Стоял мороз и когда он впервые приехал с бабушкой в Кинешму на школьные каникулы. Плечи оттягивал рюкзачок, бабушка, стройная и сухая, бодро шагала вдоль поезда. На площади пахло дымом и навозом, было полно мужиков с санями. Лямки резали плечи, бабушка говорила: «Терпи!», весело поглядывала вокруг, и запомнил Андрей, как чуть дрогнул бабушкин голос на словах: «Гляди, Андрюшка — это розвальни». У тети Шуры, дяди колиной жены, были большие серые глаза с темно-синим ободком. Лица ее он тогда не запомнил. Помнил, что она была чуть моложе бабушки и что они с ней постоянно о чем-то говорили, отправив его в с книгой Чехова в другую комнату. Книга была большая, как доска, с толстой желтой бумагой и крупными буквами.

Запомнился поход к бабушкиной гимназической подруге морозным вечером. Пахло снегом, угольным дымом, подрагивали огоньки, они шли вдоль путей, кончавшихся поворотным колесом, и Андрей, отстав от бабушки, глядел, как заезжал на него паровоз, как его разворачивало колесо и как он, пыхтя с животным свирепым усердием, уносился обратно в темноту.

Тетя Люся, приветливая широкоскулая женщина с железными зубами, угощала его яблочным вареньем, но он лучше запомнил ее мужа, Василия Ильича, небольшого, плотного, совершенно лысого человека, налегавшего в уголке на водочку. Тетя Люся рассказывала, как он недавно провалился вместе с грузовиком под волжский лед, как открывал дверцу, как выбирался из-подо льда, и Андрей хорошо представлял себе косо оседающую зеленую кабину, над которой сходится ледяное крошево, и Василия Ильича, бьющегося об лед своей бедовой лысой головой.

Другая бабушкина подруга, тетя Галя, жила на горе за рекой Кинешемкой в высоком деревянном доме, окруженном липами.

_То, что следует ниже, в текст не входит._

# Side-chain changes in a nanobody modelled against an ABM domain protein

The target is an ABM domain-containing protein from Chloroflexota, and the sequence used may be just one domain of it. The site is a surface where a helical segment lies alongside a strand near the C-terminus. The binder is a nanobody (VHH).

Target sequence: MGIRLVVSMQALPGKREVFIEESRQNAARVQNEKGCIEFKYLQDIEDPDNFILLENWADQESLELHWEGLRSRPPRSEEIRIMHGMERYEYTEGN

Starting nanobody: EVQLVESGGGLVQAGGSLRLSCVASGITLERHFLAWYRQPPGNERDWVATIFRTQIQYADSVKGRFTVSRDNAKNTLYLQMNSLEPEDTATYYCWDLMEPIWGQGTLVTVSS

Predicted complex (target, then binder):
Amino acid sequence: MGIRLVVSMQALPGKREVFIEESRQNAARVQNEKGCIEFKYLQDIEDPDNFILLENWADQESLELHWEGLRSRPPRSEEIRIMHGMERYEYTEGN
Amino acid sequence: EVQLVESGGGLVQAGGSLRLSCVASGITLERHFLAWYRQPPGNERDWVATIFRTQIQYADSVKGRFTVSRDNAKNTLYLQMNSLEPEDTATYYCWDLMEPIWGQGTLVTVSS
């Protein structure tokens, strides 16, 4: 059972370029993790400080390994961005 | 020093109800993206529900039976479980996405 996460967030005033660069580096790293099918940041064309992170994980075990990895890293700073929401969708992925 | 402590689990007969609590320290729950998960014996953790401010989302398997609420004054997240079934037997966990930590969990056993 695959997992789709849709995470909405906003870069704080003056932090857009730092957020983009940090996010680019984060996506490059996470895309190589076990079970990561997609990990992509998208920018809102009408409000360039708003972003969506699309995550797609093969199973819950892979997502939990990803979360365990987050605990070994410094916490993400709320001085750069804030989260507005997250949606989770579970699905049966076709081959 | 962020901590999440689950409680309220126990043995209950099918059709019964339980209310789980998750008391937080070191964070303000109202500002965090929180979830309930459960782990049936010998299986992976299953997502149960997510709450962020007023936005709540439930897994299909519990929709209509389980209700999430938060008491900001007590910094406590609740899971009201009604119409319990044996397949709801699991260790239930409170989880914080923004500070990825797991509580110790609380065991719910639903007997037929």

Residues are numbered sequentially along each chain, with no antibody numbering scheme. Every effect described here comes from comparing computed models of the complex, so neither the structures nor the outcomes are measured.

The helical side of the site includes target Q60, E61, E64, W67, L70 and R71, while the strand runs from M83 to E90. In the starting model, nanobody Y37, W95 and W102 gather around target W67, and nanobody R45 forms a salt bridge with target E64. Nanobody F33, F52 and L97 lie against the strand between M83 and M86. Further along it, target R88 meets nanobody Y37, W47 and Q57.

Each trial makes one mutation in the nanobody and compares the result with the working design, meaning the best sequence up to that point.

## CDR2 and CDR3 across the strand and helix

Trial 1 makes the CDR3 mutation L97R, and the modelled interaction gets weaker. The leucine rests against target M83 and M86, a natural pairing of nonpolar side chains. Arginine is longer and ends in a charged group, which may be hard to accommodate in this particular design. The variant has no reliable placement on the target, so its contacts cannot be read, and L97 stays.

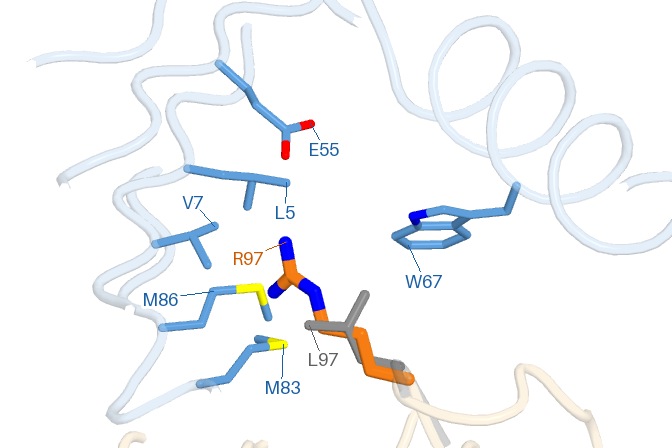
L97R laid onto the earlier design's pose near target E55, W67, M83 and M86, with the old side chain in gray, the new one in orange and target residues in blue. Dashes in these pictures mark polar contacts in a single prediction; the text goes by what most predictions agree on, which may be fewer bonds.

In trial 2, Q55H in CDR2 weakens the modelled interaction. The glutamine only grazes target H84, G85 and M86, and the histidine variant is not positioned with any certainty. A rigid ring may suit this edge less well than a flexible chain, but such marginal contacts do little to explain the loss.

Переходя затон мимо вмерзшего буксира, Андрей издали видел сетку липовых ветвей на сером небе, грачиные гнезда, темнеющий дом, черные фигурки поднимающихся в гору людей — все черно-белое, строгое и невыразимо грустное. Как-то после тети Гали, действительно чем-то похожую на галку, они с бабушкой пошли куда-то вдоль Волги, мимо одноэтажных домов и шли довольно долго, так что Андрею даже надоело, а потом бабушка остановилась посреди улицы напротив небольшого голубого дома и сказала: «Это наш дом был», и Андрей, который уже хотел домой, все не мог понять, почему бабушка стоит и не уходит, а потом из дома вышла задумчивая девочка в синем пальтишке и белой меховой шапке с двумя пушистыми шарами и закричала небольшой, волчьего окраса собаке, лаявшей на них из-за ограды: «Найда, Найда, ко мне!»

Когда он последний раз приезжал в Кинешму, уже не было ни бабушки, ни розвальней. С вокзала он, нервничая, пересек тесную грязную площадь и пошел по широкому и, казалось, над всем городом возвышающемуся шоссе и чуть не проскочил маленький двор перед облезлым серым домом, поднялся на второй этаж и позвонил. Открыла соседка, жившая уже много лет в дяди колиной комнате, по-доброму ему кивнула и сказала, что тетя Шура сейчас оденется и выйдет. Прошло минут десять, тихо отворилась дверь и вошла, опираясь на косяк, высохшая до какой-то предельной серебристости старуха. С изрезанного мелкими морщинами лица глядели на него те же серые глаза с четким синим ободком.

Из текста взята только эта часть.